• Work instruction: When the line containing "Aspartate in place of Arg72, with" appears in the entries below, begin printing there and stop after the line containing "Further along that"; print each of those lines exactly and no other line.

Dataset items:

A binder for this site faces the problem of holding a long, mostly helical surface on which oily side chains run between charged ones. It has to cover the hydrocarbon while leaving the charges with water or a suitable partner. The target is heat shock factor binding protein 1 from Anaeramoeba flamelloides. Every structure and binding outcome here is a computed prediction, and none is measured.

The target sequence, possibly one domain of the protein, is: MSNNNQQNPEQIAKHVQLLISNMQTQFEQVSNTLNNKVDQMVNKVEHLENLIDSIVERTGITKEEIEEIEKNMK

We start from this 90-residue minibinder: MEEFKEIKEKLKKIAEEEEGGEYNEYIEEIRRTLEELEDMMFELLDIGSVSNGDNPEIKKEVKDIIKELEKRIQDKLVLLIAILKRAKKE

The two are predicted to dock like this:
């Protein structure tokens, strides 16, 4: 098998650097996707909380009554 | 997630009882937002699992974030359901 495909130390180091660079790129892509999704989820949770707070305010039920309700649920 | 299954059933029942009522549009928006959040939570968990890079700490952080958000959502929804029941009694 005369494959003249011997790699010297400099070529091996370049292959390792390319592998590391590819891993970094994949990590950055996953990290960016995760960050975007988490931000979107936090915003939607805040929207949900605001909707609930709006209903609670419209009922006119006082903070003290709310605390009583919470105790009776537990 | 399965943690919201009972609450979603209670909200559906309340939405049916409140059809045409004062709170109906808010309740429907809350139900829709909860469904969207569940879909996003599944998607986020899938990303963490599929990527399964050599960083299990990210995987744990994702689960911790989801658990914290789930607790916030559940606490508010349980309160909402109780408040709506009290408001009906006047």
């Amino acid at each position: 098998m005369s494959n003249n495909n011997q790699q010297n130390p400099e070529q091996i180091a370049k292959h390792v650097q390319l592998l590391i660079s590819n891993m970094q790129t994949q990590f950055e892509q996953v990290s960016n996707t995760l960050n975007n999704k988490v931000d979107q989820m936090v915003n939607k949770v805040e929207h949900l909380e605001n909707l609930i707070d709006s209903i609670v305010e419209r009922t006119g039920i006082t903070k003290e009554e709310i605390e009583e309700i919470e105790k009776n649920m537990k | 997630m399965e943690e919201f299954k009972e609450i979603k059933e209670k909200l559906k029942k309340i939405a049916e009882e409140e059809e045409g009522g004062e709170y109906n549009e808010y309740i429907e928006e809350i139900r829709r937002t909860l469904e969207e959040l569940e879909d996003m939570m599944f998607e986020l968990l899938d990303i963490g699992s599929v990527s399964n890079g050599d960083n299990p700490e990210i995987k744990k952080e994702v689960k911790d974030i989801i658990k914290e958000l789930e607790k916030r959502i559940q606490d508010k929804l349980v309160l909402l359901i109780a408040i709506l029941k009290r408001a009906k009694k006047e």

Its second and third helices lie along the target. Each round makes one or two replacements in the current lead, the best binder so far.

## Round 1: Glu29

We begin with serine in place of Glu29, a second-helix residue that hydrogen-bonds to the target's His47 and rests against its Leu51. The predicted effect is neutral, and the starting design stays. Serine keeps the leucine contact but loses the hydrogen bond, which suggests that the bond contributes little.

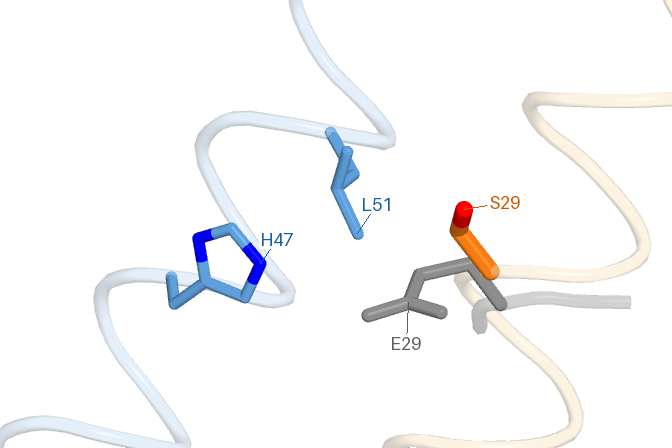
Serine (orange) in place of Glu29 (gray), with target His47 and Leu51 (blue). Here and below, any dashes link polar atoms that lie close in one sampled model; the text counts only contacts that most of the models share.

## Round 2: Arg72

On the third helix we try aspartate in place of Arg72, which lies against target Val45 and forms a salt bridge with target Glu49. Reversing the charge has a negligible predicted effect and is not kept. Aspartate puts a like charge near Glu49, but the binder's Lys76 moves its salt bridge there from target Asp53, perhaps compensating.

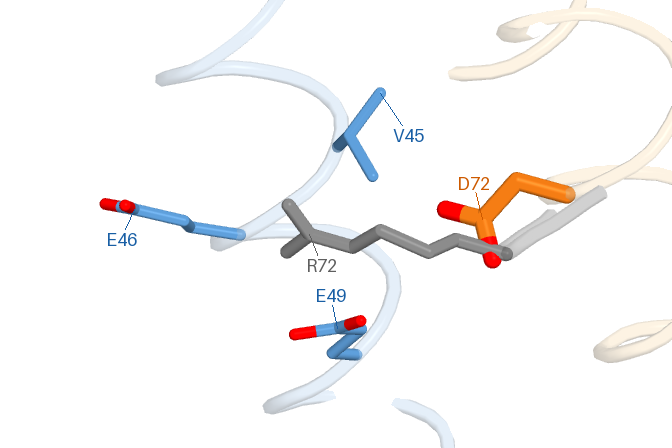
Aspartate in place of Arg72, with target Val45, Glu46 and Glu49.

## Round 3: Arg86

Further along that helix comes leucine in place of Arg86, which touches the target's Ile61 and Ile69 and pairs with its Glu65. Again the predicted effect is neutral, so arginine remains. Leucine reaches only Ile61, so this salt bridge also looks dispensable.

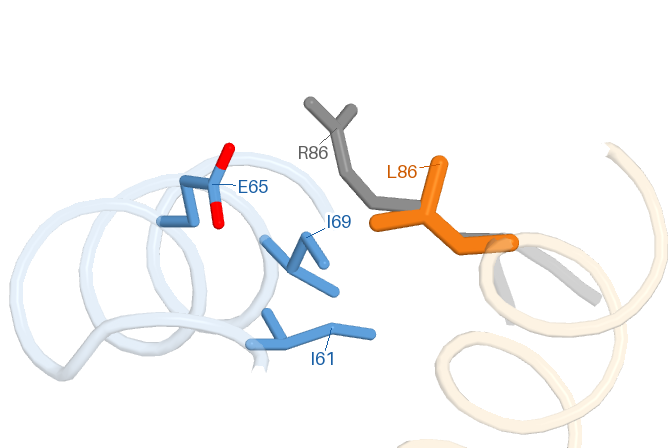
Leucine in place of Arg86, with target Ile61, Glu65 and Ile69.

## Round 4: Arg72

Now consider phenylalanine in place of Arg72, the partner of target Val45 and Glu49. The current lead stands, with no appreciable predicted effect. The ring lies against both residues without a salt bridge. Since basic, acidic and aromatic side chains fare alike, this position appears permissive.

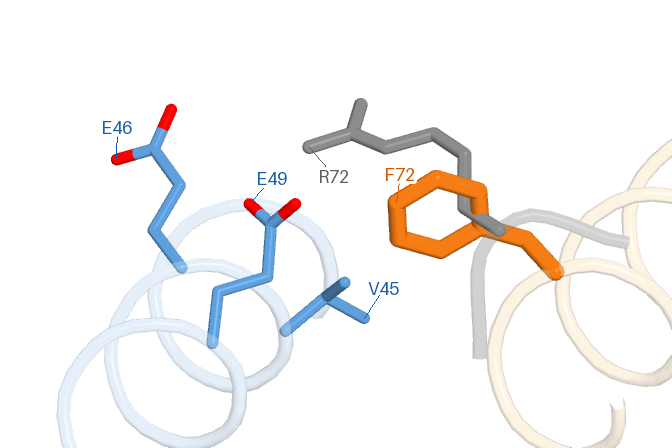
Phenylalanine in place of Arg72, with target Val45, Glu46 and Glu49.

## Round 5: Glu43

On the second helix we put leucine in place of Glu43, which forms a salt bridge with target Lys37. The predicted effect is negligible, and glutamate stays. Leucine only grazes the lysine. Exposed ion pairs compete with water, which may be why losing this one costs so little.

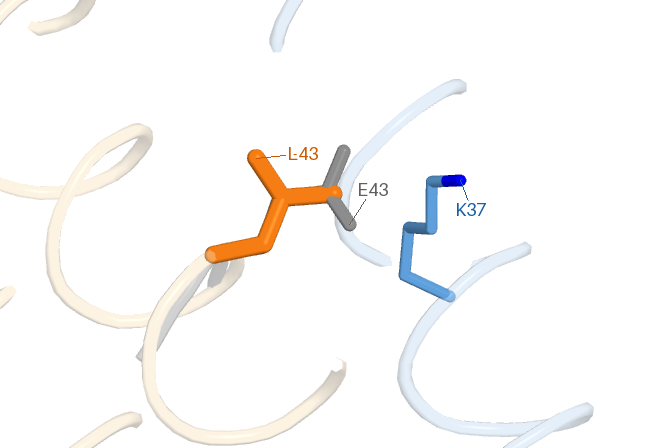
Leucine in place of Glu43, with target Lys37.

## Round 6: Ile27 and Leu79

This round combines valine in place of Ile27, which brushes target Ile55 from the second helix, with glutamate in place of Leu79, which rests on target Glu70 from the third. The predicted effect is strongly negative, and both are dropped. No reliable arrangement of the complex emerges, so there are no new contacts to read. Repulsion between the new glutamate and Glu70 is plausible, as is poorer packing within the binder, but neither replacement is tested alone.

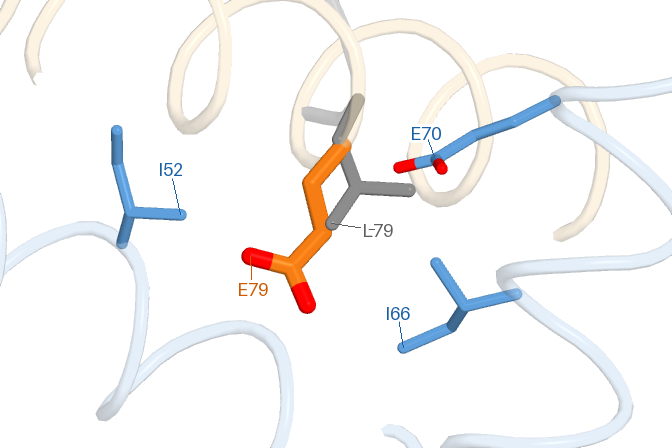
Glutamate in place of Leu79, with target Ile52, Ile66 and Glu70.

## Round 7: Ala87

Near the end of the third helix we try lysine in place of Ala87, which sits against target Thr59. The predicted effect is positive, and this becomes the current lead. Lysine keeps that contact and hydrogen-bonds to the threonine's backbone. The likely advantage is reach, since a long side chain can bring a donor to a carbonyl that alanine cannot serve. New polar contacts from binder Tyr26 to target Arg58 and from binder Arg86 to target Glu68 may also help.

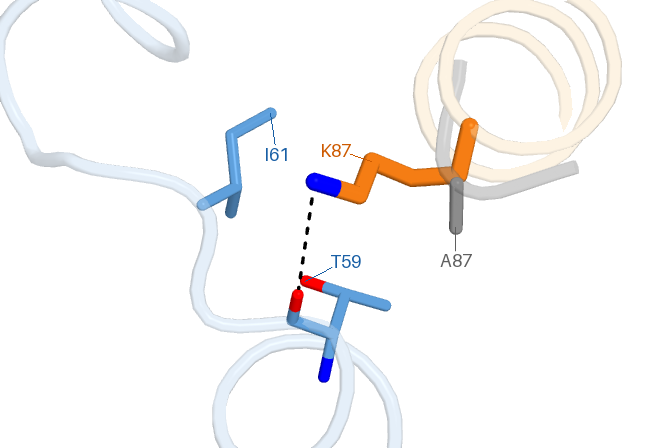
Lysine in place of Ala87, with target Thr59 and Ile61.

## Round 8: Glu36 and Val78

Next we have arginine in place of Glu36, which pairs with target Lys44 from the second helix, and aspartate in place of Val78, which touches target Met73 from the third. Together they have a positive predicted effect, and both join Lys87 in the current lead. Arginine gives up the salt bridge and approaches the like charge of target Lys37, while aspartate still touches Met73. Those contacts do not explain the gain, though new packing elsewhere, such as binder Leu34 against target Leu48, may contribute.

• Solution below:
Aspartate in place of Arg72, with target Val45, Glu46 and Glu49.

## Round 3: Arg86

Further along that helix comes leucine in place of Arg86, which touches the target's Ile61 and Ile69 and pairs with its Glu65. Again the predicted effect is neutral, so arginine remains. Leucine reaches only Ile61, so this salt bridge also looks dispensable.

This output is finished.